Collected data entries

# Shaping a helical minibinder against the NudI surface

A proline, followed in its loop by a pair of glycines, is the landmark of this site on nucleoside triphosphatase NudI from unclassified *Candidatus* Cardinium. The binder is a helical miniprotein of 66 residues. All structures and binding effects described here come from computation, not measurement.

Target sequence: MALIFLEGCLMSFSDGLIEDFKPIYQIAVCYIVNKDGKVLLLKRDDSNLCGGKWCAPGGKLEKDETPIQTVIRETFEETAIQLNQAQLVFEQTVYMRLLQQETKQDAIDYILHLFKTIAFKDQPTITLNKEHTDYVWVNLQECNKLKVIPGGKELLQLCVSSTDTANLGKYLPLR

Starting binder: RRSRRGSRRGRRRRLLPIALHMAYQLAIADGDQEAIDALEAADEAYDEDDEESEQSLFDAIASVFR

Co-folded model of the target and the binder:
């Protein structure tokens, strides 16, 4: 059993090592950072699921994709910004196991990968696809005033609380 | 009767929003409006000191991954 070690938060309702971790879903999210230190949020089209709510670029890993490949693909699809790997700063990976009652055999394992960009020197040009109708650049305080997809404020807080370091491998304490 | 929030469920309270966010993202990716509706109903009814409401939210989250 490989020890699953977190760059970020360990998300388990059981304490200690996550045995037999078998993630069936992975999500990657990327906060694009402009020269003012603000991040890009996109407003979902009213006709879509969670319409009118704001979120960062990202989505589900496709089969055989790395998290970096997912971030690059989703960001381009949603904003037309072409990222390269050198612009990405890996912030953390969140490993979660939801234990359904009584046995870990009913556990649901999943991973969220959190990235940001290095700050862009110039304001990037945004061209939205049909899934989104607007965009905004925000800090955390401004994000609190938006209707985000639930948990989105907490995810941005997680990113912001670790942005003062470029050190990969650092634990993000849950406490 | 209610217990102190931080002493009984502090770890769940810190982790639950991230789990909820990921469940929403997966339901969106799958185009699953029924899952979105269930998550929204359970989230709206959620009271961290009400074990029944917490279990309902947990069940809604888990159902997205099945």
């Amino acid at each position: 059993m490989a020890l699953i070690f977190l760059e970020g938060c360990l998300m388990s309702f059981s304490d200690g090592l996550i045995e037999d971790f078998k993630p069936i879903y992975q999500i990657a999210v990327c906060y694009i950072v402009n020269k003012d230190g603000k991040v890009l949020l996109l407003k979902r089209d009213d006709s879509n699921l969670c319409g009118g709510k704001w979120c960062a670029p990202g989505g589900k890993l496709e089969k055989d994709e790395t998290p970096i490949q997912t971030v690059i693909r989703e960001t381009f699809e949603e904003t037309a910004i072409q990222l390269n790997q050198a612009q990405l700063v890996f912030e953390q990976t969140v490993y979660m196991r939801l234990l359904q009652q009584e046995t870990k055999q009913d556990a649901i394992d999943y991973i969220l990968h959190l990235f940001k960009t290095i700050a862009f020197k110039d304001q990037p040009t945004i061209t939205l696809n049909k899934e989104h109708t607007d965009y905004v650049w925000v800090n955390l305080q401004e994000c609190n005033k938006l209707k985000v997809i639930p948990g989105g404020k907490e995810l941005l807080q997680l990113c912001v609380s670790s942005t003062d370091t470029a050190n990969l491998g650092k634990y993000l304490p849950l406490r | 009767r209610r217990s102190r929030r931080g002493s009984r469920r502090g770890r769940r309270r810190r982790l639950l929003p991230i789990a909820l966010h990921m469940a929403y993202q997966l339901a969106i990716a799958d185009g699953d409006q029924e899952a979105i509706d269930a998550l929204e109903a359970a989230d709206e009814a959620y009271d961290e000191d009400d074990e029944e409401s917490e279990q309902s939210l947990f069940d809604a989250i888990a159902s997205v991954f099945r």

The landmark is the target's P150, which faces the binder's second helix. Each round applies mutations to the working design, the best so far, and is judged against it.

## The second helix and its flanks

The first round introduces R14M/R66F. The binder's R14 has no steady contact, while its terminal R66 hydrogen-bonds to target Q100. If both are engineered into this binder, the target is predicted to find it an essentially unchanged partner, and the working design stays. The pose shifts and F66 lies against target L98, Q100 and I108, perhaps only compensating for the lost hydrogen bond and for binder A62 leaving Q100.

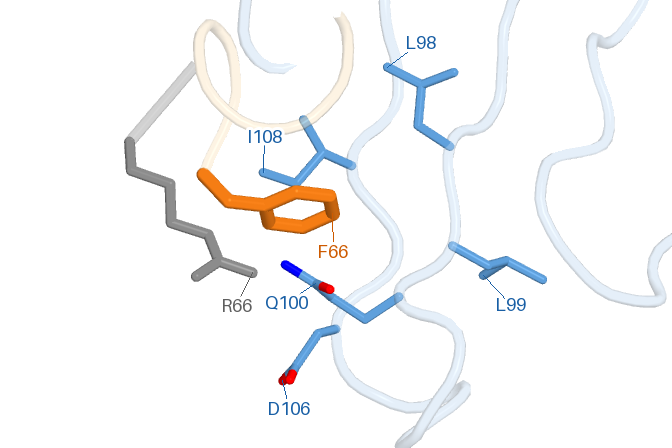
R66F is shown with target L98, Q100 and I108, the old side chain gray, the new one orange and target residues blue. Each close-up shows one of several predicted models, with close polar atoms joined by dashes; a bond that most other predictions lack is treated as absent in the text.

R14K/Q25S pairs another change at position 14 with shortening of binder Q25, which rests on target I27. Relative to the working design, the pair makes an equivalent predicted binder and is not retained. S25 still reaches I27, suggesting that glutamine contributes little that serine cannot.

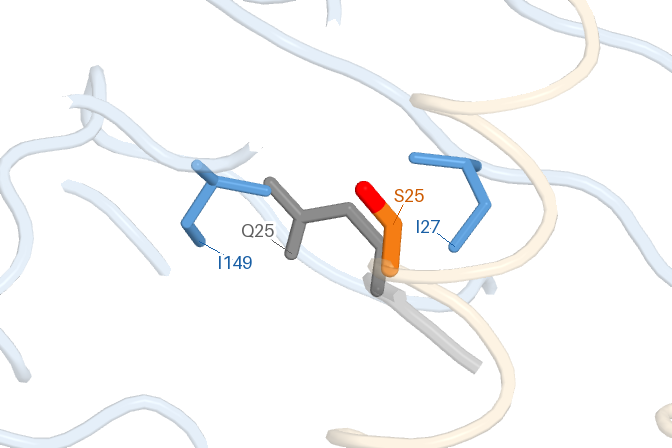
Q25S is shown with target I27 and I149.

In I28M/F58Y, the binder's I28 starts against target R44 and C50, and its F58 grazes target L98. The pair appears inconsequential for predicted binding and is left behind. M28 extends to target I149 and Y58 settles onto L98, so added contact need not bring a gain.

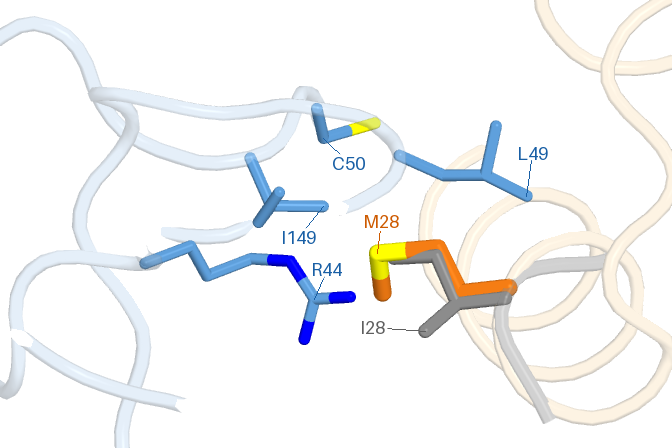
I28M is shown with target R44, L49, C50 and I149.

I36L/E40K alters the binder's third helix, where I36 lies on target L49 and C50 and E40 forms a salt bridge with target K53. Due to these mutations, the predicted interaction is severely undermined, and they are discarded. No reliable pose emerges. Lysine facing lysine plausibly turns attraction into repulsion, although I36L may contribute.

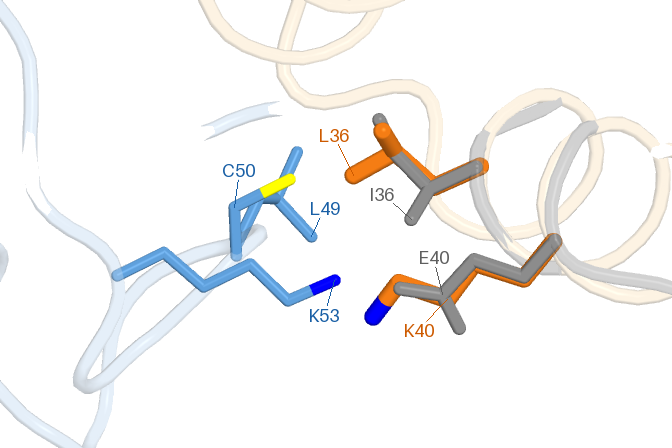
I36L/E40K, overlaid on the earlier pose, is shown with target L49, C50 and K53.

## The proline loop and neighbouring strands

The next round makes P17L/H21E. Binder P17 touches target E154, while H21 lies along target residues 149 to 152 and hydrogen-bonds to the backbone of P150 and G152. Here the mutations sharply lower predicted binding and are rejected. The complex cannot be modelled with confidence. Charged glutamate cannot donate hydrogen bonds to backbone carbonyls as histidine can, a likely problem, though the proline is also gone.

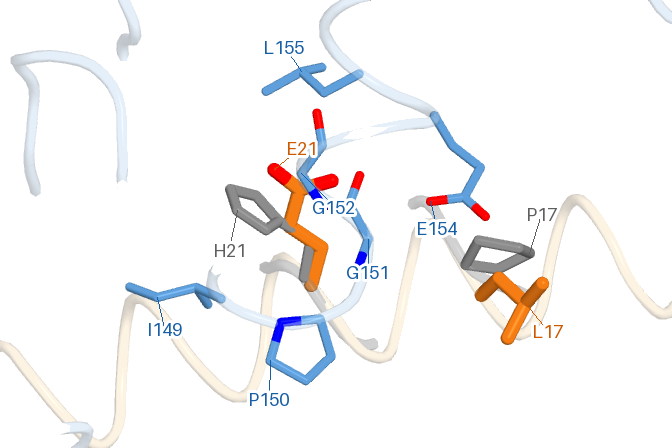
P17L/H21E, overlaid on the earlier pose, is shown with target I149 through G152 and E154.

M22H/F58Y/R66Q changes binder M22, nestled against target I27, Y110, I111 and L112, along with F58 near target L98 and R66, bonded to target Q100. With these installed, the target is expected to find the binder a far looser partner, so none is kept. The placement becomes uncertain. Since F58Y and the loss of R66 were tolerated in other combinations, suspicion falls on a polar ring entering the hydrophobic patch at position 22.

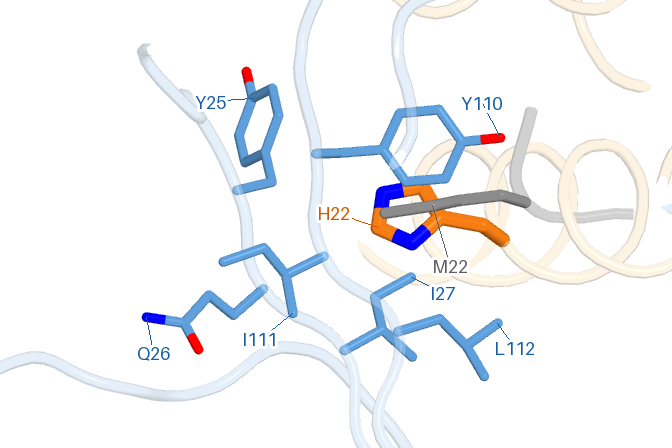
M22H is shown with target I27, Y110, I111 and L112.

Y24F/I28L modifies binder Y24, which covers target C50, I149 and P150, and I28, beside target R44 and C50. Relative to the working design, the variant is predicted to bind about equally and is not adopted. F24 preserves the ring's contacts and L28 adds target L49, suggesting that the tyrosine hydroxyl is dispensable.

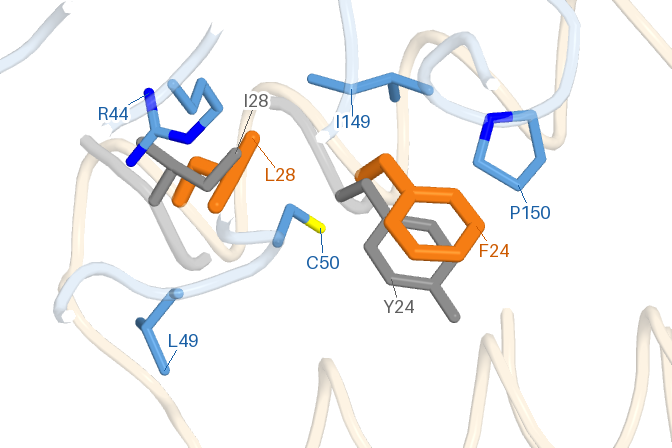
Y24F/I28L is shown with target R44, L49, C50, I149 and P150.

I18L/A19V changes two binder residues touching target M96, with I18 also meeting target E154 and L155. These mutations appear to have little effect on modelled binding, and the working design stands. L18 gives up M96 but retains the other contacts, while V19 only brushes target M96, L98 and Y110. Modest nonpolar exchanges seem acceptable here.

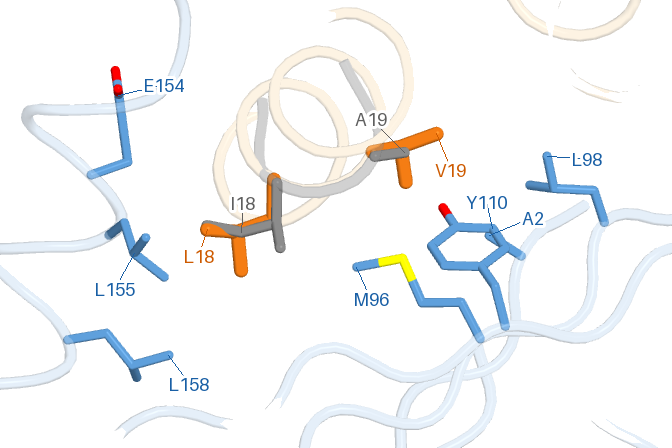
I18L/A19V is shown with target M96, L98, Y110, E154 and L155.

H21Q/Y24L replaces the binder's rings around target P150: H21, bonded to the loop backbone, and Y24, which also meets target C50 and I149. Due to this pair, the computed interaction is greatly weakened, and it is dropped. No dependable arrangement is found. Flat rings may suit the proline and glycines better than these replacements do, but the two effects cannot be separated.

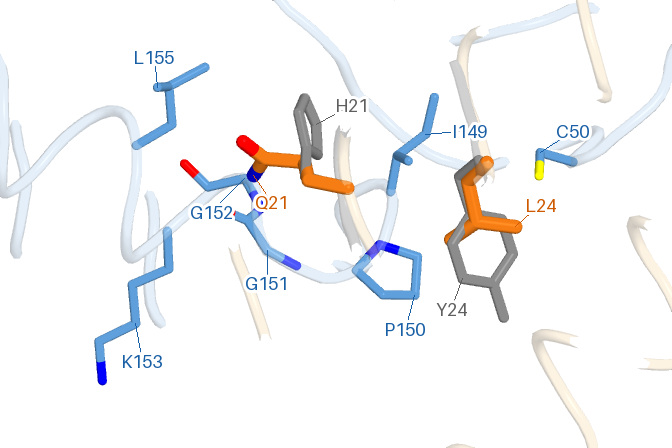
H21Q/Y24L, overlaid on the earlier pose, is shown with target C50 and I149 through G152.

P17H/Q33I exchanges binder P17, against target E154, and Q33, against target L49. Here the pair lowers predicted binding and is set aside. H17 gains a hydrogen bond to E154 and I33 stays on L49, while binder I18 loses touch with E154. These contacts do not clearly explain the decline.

> REQUIRED WORK
Across all the lines above, repeat the wording exactly and omit the pictures.

> RESPONSE TO THIS EXERCISE
# Shaping a helical minibinder against the NudI surface

A proline, followed in its loop by a pair of glycines, is the landmark of this site on nucleoside triphosphatase NudI from unclassified *Candidatus* Cardinium. The binder is a helical miniprotein of 66 residues. All structures and binding effects described here come from computation, not measurement.

Target sequence: MALIFLEGCLMSFSDGLIEDFKPIYQIAVCYIVNKDGKVLLLKRDDSNLCGGKWCAPGGKLEKDETPIQTVIRETFEETAIQLNQAQLVFEQTVYMRLLQQETKQDAIDYILHLFKTIAFKDQPTITLNKEHTDYVWVNLQECNKLKVIPGGKELLQLCVSSTDTANLGKYLPLR

Starting binder: RRSRRGSRRGRRRRLLPIALHMAYQLAIADGDQEAIDALEAADEAYDEDDEESEQSLFDAIASVFR

Co-folded model of the target and the binder:
């Protein structure tokens, strides 16, 4: 059993090592950072699921994709910004196991990968696809005033609380 | 009767929003409006000191991954 070690938060309702971790879903999210230190949020089209709510670029890993490949693909699809790997700063990976009652055999394992960009020197040009109708650049305080997809404020807080370091491998304490 | 929030469920309270966010993202990716509706109903009814409401939210989250 490989020890699953977190760059970020360990998300388990059981304490200690996550045995037999078998993630069936992975999500990657990327906060694009402009020269003012603000991040890009996109407003979902009213006709879509969670319409009118704001979120960062990202989505589900496709089969055989790395998290970096997912971030690059989703960001381009949603904003037309072409990222390269050198612009990405890996912030953390969140490993979660939801234990359904009584046995870990009913556990649901999943991973969220959190990235940001290095700050862009110039304001990037945004061209939205049909899934989104607007965009905004925000800090955390401004994000609190938006209707985000639930948990989105907490995810941005997680990113912001670790942005003062470029050190990969650092634990993000849950406490 | 209610217990102190931080002493009984502090770890769940810190982790639950991230789990909820990921469940929403997966339901969106799958185009699953029924899952979105269930998550929204359970989230709206959620009271961290009400074990029944917490279990309902947990069940809604888990159902997205099945």
């Amino acid at each position: 059993m490989a020890l699953i070690f977190l760059e970020g938060c360990l998300m388990s309702f059981s304490d200690g090592l996550i045995e037999d971790f078998k993630p069936i879903y992975q999500i990657a999210v990327c906060y694009i950072v402009n020269k003012d230190g603000k991040v890009l949020l996109l407003k979902r089209d009213d006709s879509n699921l969670c319409g009118g709510k704001w979120c960062a670029p990202g989505g589900k890993l496709e089969k055989d994709e790395t998290p970096i490949q997912t971030v690059i693909r989703e960001t381009f699809e949603e904003t037309a910004i072409q990222l390269n790997q050198a612009q990405l700063v890996f912030e953390q990976t969140v490993y979660m196991r939801l234990l359904q009652q009584e046995t870990k055999q009913d556990a649901i394992d999943y991973i969220l990968h959190l990235f940001k960009t290095i700050a862009f020197k110039d304001q990037p040009t945004i061209t939205l696809n049909k899934e989104h109708t607007d965009y905004v650049w925000v800090n955390l305080q401004e994000c609190n005033k938006l209707k985000v997809i639930p948990g989105g404020k907490e995810l941005l807080q997680l990113c912001v609380s670790s942005t003062d370091t470029a050190n990969l491998g650092k634990y993000l304490p849950l406490r | 009767r209610r217990s102190r929030r931080g002493s009984r469920r502090g770890r769940r309270r810190r982790l639950l929003p991230i789990a909820l966010h990921m469940a929403y993202q997966l339901a969106i990716a799958d185009g699953d409006q029924e899952a979105i509706d269930a998550l929204e109903a359970a989230d709206e009814a959620y009271d961290e000191d009400d074990e029944e409401s917490e279990q309902s939210l947990f069940d809604a989250i888990a159902s997205v991954f099945r």

The landmark is the target's P150, which faces the binder's second helix. Each round applies mutations to the working design, the best so far, and is judged against it.

## The second helix and its flanks

The first round introduces R14M/R66F. The binder's R14 has no steady contact, while its terminal R66 hydrogen-bonds to target Q100. If both are engineered into this binder, the target is predicted to find it an essentially unchanged partner, and the working design stays. The pose shifts and F66 lies against target L98, Q100 and I108, perhaps only compensating for the lost hydrogen bond and for binder A62 leaving Q100.

R66F is shown with target L98, Q100 and I108, the old side chain gray, the new one orange and target residues blue. Each close-up shows one of several predicted models, with close polar atoms joined by dashes; a bond that most other predictions lack is treated as absent in the text.

R14K/Q25S pairs another change at position 14 with shortening of binder Q25, which rests on target I27. Relative to the working design, the pair makes an equivalent predicted binder and is not retained. S25 still reaches I27, suggesting that glutamine contributes little that serine cannot.

Q25S is shown with target I27 and I149.

In I28M/F58Y, the binder's I28 starts against target R44 and C50, and its F58 grazes target L98. The pair appears inconsequential for predicted binding and is left behind. M28 extends to target I149 and Y58 settles onto L98, so added contact need not bring a gain.

I28M is shown with target R44, L49, C50 and I149.

I36L/E40K alters the binder's third helix, where I36 lies on target L49 and C50 and E40 forms a salt bridge with target K53. Due to these mutations, the predicted interaction is severely undermined, and they are discarded. No reliable pose emerges. Lysine facing lysine plausibly turns attraction into repulsion, although I36L may contribute.

I36L/E40K, overlaid on the earlier pose, is shown with target L49, C50 and K53.

## The proline loop and neighbouring strands

The next round makes P17L/H21E. Binder P17 touches target E154, while H21 lies along target residues 149 to 152 and hydrogen-bonds to the backbone of P150 and G152. Here the mutations sharply lower predicted binding and are rejected. The complex cannot be modelled with confidence. Charged glutamate cannot donate hydrogen bonds to backbone carbonyls as histidine can, a likely problem, though the proline is also gone.

P17L/H21E, overlaid on the earlier pose, is shown with target I149 through G152 and E154.

M22H/F58Y/R66Q changes binder M22, nestled against target I27, Y110, I111 and L112, along with F58 near target L98 and R66, bonded to target Q100. With these installed, the target is expected to find the binder a far looser partner, so none is kept. The placement becomes uncertain. Since F58Y and the loss of R66 were tolerated in other combinations, suspicion falls on a polar ring entering the hydrophobic patch at position 22.

M22H is shown with target I27, Y110, I111 and L112.

Y24F/I28L modifies binder Y24, which covers target C50, I149 and P150, and I28, beside target R44 and C50. Relative to the working design, the variant is predicted to bind about equally and is not adopted. F24 preserves the ring's contacts and L28 adds target L49, suggesting that the tyrosine hydroxyl is dispensable.

Y24F/I28L is shown with target R44, L49, C50, I149 and P150.

I18L/A19V changes two binder residues touching target M96, with I18 also meeting target E154 and L155. These mutations appear to have little effect on modelled binding, and the working design stands. L18 gives up M96 but retains the other contacts, while V19 only brushes target M96, L98 and Y110. Modest nonpolar exchanges seem acceptable here.

I18L/A19V is shown with target M96, L98, Y110, E154 and L155.

H21Q/Y24L replaces the binder's rings around target P150: H21, bonded to the loop backbone, and Y24, which also meets target C50 and I149. Due to this pair, the computed interaction is greatly weakened, and it is dropped. No dependable arrangement is found. Flat rings may suit the proline and glycines better than these replacements do, but the two effects cannot be separated.

H21Q/Y24L, overlaid on the earlier pose, is shown with target C50 and I149 through G152.

P17H/Q33I exchanges binder P17, against target E154, and Q33, against target L49. Here the pair lowers predicted binding and is set aside. H17 gains a hydrogen bond to E154 and I33 stays on L49, while binder I18 loses touch with E154. These contacts do not clearly explain the decline.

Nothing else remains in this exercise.